▶ _Work instruction_: Below are the entries; return every line among them that holds the word "silico".

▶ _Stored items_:
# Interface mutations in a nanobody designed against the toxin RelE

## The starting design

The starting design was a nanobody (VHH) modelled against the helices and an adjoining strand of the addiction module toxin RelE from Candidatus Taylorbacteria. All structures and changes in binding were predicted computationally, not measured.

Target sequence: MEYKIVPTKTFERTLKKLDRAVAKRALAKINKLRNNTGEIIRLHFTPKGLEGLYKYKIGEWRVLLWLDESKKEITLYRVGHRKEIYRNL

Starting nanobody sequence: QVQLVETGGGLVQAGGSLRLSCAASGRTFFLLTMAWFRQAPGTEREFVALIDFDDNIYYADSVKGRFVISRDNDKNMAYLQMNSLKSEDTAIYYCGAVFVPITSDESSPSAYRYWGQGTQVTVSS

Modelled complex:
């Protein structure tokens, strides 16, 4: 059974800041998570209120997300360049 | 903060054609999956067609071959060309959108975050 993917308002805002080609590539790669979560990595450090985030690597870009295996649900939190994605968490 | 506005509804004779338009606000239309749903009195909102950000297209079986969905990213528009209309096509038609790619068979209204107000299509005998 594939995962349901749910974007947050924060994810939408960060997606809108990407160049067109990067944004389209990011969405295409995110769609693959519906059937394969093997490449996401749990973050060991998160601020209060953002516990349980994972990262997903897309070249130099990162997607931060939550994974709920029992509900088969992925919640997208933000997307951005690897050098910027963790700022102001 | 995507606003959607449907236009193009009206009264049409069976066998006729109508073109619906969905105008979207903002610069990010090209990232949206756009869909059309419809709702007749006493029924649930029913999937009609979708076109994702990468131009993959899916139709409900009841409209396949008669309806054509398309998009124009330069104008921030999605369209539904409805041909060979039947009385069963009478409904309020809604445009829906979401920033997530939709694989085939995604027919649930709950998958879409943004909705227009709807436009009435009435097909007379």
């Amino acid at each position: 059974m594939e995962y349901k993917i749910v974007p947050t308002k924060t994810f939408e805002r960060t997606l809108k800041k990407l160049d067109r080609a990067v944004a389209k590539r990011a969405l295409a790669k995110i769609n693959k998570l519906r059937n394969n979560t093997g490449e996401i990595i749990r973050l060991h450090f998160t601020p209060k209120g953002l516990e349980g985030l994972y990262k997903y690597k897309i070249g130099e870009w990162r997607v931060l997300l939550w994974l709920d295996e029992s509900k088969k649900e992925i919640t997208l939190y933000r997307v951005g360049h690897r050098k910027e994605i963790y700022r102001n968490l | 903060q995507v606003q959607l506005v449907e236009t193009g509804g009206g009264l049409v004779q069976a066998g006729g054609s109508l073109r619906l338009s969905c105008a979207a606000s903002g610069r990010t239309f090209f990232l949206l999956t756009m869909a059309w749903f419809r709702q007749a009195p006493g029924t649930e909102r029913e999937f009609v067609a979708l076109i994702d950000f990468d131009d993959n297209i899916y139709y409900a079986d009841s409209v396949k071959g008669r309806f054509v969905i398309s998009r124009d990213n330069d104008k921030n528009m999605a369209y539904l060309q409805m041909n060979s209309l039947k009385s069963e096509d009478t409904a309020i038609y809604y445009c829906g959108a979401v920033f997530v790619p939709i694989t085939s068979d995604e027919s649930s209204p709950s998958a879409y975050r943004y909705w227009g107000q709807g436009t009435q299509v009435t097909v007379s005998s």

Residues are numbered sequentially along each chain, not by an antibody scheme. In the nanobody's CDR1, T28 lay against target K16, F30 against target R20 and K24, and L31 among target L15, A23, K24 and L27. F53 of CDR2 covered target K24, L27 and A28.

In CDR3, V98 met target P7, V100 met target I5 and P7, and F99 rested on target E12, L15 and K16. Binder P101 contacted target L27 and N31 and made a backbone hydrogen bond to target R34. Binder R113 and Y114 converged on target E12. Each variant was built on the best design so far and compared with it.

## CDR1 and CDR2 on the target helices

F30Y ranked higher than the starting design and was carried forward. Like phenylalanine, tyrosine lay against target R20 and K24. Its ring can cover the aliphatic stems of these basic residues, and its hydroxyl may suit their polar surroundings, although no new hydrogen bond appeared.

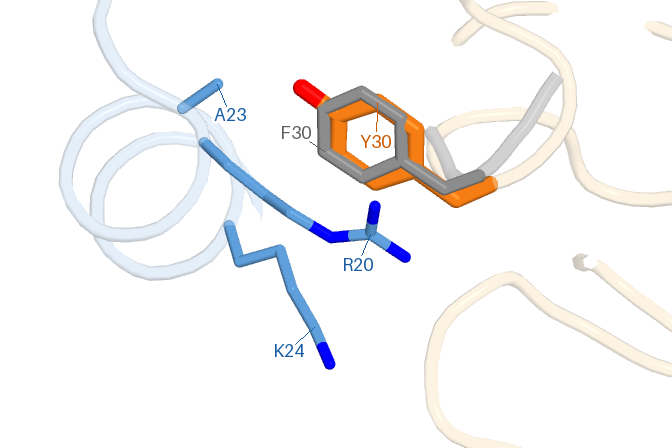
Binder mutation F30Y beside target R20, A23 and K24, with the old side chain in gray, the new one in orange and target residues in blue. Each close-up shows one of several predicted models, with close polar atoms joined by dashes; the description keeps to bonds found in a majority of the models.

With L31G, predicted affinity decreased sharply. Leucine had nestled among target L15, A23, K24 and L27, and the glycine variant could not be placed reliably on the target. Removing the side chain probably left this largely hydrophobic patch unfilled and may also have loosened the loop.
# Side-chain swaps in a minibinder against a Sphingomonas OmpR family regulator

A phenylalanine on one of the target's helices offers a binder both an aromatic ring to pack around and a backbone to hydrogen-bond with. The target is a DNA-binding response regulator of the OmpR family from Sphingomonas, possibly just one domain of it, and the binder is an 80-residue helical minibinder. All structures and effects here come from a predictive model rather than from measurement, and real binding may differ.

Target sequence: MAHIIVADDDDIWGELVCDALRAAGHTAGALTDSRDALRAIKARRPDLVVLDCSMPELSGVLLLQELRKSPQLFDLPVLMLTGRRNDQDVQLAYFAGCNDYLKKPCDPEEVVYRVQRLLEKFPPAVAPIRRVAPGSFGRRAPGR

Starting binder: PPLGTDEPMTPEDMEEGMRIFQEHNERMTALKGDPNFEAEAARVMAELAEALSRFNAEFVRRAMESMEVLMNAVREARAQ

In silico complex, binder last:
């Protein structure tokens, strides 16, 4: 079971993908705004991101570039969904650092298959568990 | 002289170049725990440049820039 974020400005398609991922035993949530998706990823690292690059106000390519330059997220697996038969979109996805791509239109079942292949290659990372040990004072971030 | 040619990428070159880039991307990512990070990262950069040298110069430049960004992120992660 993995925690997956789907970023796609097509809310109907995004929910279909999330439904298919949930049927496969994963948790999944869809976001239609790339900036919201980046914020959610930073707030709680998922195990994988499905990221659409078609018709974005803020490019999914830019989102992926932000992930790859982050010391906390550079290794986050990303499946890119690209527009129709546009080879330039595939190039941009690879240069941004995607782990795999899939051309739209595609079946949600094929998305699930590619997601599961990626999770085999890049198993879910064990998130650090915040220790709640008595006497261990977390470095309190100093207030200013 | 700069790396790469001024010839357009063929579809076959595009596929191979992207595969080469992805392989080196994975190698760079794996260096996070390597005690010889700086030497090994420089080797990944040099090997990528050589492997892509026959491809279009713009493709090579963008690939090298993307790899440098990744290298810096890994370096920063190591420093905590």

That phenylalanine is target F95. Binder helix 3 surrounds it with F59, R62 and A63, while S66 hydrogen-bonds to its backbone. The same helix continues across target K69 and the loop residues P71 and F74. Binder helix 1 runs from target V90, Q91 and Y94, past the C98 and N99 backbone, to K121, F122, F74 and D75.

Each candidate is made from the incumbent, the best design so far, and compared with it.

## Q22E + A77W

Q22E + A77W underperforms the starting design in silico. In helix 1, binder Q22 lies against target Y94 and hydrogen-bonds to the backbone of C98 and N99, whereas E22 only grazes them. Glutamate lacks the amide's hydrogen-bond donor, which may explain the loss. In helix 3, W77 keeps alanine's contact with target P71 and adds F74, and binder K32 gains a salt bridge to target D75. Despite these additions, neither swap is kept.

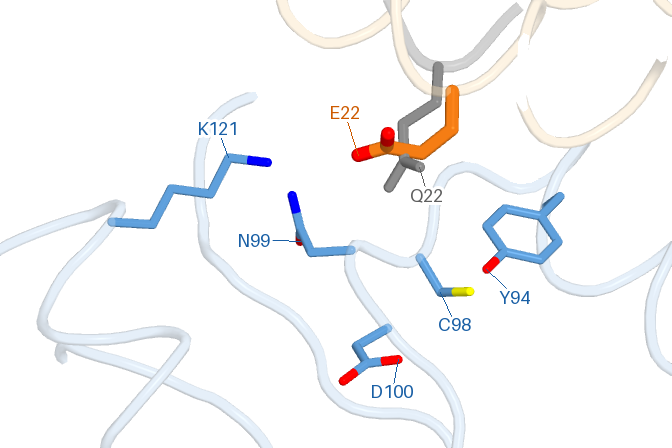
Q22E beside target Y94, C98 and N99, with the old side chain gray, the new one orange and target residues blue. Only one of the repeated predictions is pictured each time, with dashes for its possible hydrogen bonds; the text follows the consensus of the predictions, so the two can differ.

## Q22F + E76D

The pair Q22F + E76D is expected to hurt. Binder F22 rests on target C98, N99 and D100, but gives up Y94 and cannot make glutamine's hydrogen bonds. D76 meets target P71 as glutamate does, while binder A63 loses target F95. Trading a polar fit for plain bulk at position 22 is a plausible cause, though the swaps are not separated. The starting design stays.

▶ _Output_:
In silico complex, binder last:
Q22E + A77W underperforms the starting design in silico. In helix 1, binder Q22 lies against target Y94 and hydrogen-bonds to the backbone of C98 and N99, whereas E22 only grazes them. Glutamate lacks the amide's hydrogen-bond donor, which may explain the loss. In helix 3, W77 keeps alanine's contact with target P71 and adds F74, and binder K32 gains a salt bridge to target D75. Despite these additions, neither swap is kept.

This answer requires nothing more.